- _Data excerpts_

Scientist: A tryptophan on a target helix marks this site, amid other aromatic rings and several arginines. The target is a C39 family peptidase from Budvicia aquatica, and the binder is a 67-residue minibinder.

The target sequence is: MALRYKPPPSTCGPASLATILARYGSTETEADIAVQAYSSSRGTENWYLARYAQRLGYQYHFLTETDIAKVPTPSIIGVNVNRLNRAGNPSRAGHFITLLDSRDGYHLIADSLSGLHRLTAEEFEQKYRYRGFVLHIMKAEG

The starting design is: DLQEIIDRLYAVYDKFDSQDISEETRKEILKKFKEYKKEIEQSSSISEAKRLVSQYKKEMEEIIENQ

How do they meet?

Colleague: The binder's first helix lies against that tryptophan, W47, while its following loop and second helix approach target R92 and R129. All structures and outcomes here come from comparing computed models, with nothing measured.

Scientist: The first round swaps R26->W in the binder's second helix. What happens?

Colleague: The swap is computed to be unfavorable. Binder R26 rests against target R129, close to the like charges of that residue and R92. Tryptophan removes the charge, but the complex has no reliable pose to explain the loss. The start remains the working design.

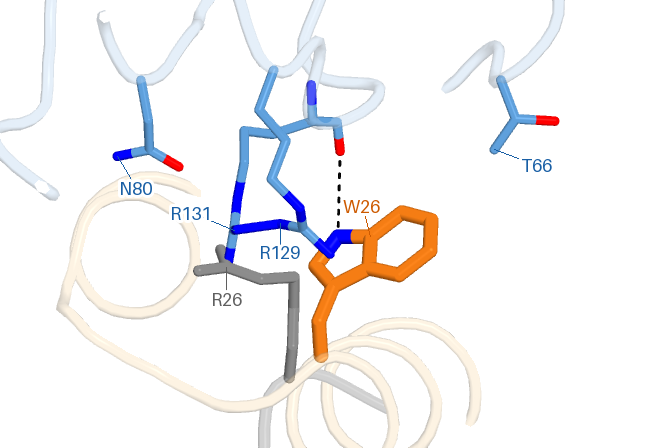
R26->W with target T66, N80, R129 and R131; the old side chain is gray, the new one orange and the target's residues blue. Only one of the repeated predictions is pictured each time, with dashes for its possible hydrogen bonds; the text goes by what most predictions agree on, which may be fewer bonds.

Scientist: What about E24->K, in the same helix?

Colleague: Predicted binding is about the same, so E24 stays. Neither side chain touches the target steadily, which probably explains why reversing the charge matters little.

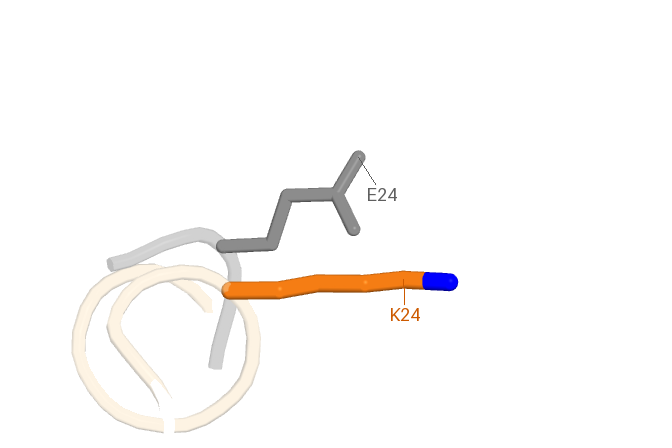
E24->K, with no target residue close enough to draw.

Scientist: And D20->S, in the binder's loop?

- _The problem_
Exact copy, no pictures. Write out the lines in the entries above, starting with the line with "Colleague: The binder's" and going on through the line with "Colleague: Predicted binding", keeping both.

- _Response to the exercise_
Colleague: The binder's first helix lies against that tryptophan, W47, while its following loop and second helix approach target R92 and R129. All structures and outcomes here come from comparing computed models, with nothing measured.

Scientist: The first round swaps R26->W in the binder's second helix. What happens?

Colleague: The swap is computed to be unfavorable. Binder R26 rests against target R129, close to the like charges of that residue and R92. Tryptophan removes the charge, but the complex has no reliable pose to explain the loss. The start remains the working design.

R26->W with target T66, N80, R129 and R131; the old side chain is gray, the new one orange and the target's residues blue. Only one of the repeated predictions is pictured each time, with dashes for its possible hydrogen bonds; the text goes by what most predictions agree on, which may be fewer bonds.

Scientist: What about E24->K, in the same helix?

Colleague: Predicted binding is about the same, so E24 stays. Neither side chain touches the target steadily, which probably explains why reversing the charge matters little.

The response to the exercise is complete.